I ran into a very interesting (and fairly readable) paper that demonstrates remarkable algorithms for (1) finding the maximum of a continuous function on the real interval [0, 1] and (2) integrating a continuous function over the interval [0, 1]. What is interesting about this is that these algorithms work with exact reals, which represent real numbers as lazy bit streams (so the algorithms take a finite number of steps to compute the first k bits of the answer). Underlying these algorithms is “Berger’s search operator” which computes in finite time whether a proposition is true for all real numbers in [0, 1]. By itself, that is already remarkable! This function is just 5 lines of code (see Figure 1).

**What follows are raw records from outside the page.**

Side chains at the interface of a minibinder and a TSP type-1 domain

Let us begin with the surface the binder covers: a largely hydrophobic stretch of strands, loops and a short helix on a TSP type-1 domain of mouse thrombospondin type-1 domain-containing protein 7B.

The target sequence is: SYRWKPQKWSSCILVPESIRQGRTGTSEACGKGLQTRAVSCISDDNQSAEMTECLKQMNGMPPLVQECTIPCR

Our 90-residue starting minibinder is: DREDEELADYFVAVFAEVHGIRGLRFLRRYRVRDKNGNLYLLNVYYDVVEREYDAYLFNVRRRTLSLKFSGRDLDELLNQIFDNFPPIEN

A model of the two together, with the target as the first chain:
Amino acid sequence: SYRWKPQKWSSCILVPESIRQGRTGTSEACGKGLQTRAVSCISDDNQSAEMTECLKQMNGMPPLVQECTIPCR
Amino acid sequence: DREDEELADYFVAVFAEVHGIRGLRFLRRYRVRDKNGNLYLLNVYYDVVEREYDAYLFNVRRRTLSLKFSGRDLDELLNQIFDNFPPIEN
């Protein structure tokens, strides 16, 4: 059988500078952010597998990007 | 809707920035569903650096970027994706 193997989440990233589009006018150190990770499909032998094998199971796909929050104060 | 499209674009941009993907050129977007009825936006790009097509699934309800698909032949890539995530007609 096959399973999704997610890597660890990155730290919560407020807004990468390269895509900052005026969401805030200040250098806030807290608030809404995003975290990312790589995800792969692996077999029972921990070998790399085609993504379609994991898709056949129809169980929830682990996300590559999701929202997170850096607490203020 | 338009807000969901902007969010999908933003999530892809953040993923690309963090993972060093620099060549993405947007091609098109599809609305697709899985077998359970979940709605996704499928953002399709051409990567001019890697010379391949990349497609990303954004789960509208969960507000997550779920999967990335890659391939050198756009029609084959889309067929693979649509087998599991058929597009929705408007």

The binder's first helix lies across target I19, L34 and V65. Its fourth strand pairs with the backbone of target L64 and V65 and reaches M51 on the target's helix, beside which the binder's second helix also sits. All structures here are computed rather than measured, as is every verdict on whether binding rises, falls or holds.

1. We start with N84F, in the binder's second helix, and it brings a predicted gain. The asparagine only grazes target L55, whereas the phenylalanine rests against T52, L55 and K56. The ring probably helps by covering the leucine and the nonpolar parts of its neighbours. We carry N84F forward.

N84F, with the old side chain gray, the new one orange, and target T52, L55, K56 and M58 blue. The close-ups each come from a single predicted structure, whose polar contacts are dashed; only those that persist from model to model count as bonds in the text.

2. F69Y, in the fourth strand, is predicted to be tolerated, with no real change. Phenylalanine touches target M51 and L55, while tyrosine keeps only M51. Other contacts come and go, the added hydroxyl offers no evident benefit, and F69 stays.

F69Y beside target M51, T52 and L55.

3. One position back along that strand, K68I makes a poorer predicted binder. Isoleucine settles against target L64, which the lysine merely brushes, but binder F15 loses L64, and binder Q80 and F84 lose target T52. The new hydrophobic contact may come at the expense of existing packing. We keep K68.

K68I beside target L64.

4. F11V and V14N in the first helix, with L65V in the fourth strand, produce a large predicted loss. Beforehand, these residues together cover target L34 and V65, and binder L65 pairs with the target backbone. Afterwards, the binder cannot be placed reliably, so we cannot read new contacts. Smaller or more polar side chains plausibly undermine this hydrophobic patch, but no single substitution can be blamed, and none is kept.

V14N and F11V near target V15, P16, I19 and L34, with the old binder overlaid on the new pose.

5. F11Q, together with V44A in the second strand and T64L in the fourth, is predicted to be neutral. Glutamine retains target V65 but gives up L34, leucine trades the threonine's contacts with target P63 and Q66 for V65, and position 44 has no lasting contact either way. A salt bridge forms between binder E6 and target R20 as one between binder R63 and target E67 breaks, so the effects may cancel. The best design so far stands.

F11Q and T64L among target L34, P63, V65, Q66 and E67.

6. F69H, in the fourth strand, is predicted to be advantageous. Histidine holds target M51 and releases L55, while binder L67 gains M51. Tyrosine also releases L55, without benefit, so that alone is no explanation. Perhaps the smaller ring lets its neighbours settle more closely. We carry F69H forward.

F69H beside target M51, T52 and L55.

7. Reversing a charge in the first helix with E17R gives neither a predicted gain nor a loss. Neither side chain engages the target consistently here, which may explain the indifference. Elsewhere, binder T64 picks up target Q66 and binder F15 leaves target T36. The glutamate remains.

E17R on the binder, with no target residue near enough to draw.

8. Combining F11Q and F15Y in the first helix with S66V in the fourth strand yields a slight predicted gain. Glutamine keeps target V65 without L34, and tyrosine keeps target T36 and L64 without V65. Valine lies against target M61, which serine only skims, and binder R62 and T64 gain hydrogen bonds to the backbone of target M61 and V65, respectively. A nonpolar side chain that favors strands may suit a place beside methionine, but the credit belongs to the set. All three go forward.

https://www.research.ed.ac.uk/portal/files/12417914/download_2.pdf
The author writes “The integration algorithm performs abysmally on any interesting functions. The maximum algorithm performs a little better.”. I would assume the speed problem is due to the Berger search being hopelessly slow (as it has an exponential blow-up in complexity as more bits become relevant). I have found another paper that gives substantially faster search algorithms for this problem, but unlike the previous paper, is not at all readable (at least to me). An interesting remark from the conclusion of the second paper: “this work is a genuine application of topology to computation: theorems formulated in the language of computation, proofs developed in the language of topology.”.